What you will do
What do the lines say from the start of the entries through the one containing "The target is"? Repeat them exactly.

Dataset records
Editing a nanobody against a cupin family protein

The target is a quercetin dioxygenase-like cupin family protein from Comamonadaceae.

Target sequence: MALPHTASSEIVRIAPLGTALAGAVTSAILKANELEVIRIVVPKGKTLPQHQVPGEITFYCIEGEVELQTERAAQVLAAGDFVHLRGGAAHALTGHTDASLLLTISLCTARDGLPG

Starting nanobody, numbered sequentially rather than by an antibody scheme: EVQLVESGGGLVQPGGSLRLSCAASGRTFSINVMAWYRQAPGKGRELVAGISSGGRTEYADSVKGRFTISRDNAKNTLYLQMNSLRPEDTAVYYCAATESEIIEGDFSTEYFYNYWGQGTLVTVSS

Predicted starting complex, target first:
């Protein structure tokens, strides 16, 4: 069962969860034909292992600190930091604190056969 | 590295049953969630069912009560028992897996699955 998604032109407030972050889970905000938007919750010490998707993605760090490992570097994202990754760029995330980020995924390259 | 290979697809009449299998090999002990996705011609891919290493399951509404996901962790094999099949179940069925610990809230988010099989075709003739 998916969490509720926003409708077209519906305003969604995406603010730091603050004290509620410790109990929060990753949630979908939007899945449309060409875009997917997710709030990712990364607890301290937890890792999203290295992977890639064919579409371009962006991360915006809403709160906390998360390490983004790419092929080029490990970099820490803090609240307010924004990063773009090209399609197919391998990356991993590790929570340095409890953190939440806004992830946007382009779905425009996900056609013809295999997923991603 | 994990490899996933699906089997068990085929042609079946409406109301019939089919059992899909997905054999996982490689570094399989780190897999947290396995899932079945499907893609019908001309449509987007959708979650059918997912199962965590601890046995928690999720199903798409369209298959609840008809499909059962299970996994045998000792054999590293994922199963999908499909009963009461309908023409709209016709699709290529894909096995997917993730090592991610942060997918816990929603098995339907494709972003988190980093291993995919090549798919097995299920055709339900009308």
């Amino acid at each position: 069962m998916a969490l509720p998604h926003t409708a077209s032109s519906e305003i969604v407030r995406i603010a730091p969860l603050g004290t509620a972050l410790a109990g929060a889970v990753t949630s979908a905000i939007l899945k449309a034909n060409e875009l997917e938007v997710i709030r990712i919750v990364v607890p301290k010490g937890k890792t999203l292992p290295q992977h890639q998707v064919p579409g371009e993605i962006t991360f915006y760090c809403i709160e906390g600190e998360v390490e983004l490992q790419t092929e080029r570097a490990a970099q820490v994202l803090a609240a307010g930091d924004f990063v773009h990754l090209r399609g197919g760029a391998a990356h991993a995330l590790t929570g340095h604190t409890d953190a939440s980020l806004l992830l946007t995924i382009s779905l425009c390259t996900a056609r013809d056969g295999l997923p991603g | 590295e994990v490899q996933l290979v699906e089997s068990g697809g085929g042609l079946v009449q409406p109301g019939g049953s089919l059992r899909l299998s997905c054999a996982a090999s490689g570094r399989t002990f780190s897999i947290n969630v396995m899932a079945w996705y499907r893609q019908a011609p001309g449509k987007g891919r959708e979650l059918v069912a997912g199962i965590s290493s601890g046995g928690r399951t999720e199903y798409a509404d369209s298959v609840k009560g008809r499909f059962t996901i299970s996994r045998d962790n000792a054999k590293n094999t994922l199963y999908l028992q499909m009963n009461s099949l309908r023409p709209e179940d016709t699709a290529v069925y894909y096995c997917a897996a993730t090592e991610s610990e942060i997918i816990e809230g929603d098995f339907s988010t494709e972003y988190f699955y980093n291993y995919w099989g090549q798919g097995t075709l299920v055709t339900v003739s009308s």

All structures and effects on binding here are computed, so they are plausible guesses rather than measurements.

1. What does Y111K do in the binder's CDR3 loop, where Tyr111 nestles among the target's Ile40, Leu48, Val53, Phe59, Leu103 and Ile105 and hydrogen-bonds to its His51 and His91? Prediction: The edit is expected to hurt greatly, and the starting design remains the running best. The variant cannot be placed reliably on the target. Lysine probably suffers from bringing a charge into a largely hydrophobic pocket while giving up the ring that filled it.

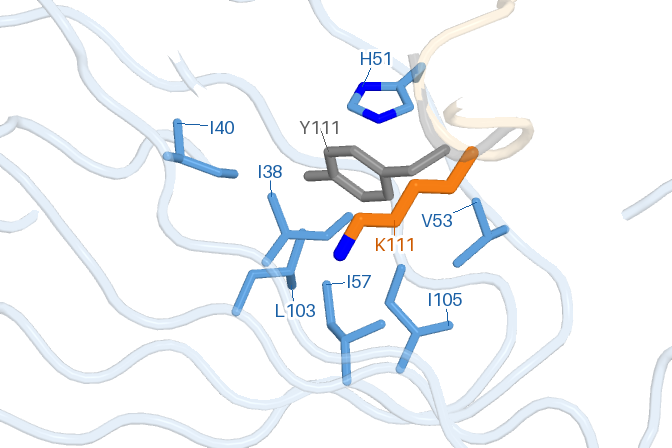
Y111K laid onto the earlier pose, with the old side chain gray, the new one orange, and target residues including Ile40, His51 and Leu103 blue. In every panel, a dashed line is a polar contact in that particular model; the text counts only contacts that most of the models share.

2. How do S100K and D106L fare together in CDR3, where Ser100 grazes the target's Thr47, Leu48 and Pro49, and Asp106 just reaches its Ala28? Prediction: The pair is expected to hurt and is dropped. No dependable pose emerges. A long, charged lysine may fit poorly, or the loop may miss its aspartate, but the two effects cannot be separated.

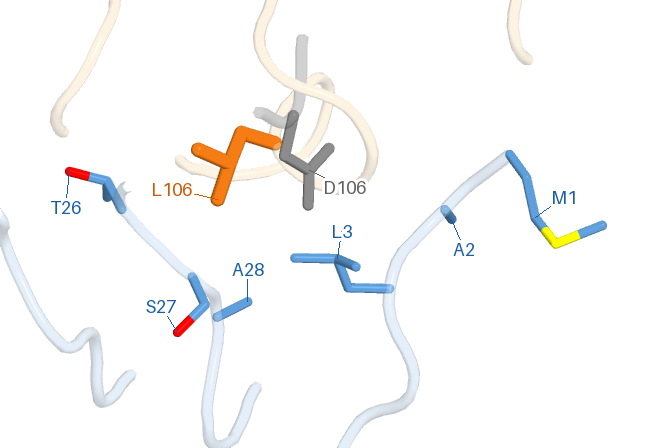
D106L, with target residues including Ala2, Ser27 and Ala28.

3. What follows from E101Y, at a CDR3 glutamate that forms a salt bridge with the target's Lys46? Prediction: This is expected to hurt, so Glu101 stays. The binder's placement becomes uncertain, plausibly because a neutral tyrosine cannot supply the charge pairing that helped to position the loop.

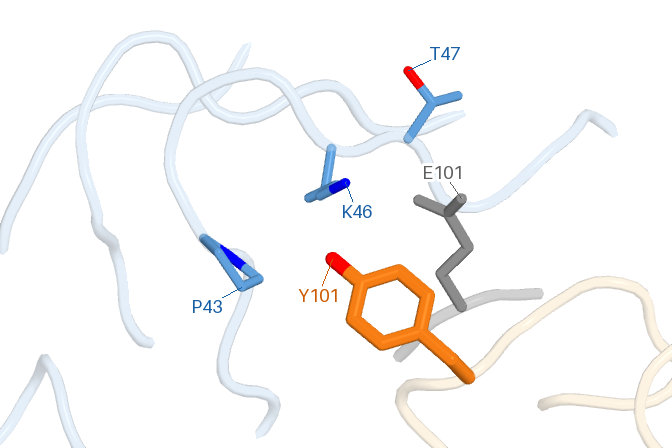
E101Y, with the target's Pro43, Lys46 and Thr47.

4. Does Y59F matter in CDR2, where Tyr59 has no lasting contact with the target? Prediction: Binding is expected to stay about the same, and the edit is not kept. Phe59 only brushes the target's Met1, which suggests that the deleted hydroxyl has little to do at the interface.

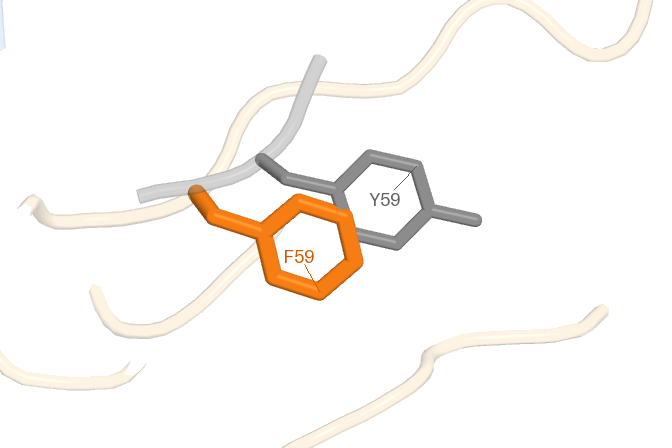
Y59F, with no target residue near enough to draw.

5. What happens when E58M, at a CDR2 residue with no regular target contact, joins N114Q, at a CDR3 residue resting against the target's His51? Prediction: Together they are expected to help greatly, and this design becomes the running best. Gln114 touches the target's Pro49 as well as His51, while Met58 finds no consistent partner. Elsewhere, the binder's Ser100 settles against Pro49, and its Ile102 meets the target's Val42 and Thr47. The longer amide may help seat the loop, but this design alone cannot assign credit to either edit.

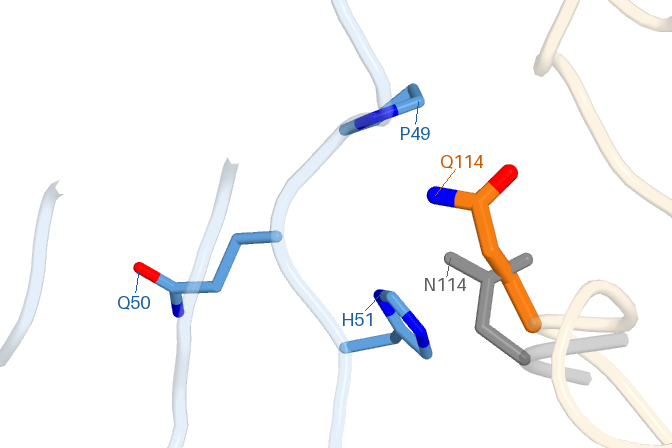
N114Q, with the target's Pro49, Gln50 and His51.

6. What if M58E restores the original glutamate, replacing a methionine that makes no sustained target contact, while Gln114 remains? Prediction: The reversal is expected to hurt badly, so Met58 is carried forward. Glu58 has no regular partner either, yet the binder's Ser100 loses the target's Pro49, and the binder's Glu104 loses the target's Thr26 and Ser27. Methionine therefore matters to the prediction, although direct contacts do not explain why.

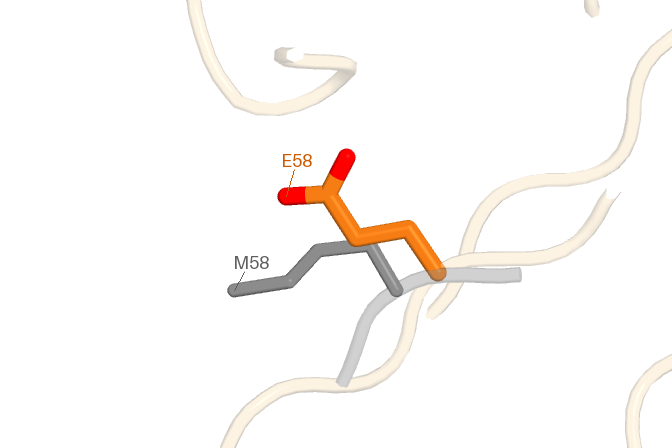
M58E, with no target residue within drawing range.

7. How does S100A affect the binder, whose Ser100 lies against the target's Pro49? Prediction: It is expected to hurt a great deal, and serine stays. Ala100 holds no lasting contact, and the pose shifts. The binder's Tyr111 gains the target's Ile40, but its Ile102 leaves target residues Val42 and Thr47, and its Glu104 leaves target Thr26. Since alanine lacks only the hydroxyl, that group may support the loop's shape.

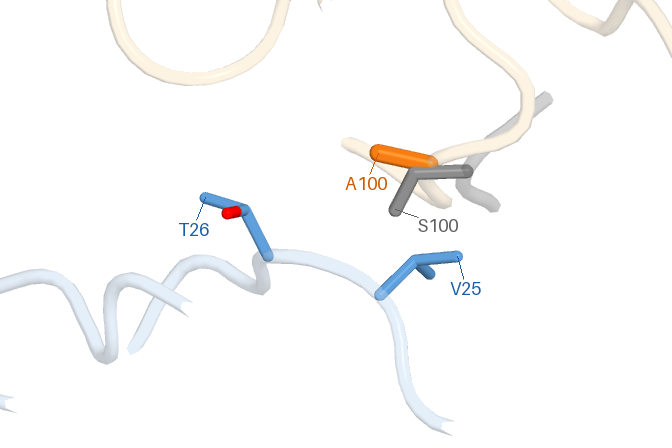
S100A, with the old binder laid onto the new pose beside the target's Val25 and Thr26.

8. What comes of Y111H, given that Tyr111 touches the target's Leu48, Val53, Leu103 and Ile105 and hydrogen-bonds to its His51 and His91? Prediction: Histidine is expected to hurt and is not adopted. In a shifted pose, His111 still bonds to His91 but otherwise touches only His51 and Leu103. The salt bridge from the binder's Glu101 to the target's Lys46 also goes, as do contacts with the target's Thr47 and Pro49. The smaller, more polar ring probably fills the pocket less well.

Completed exercise
Editing a nanobody against a cupin family protein

The target is a quercetin dioxygenase-like cupin family protein from Comamonadaceae.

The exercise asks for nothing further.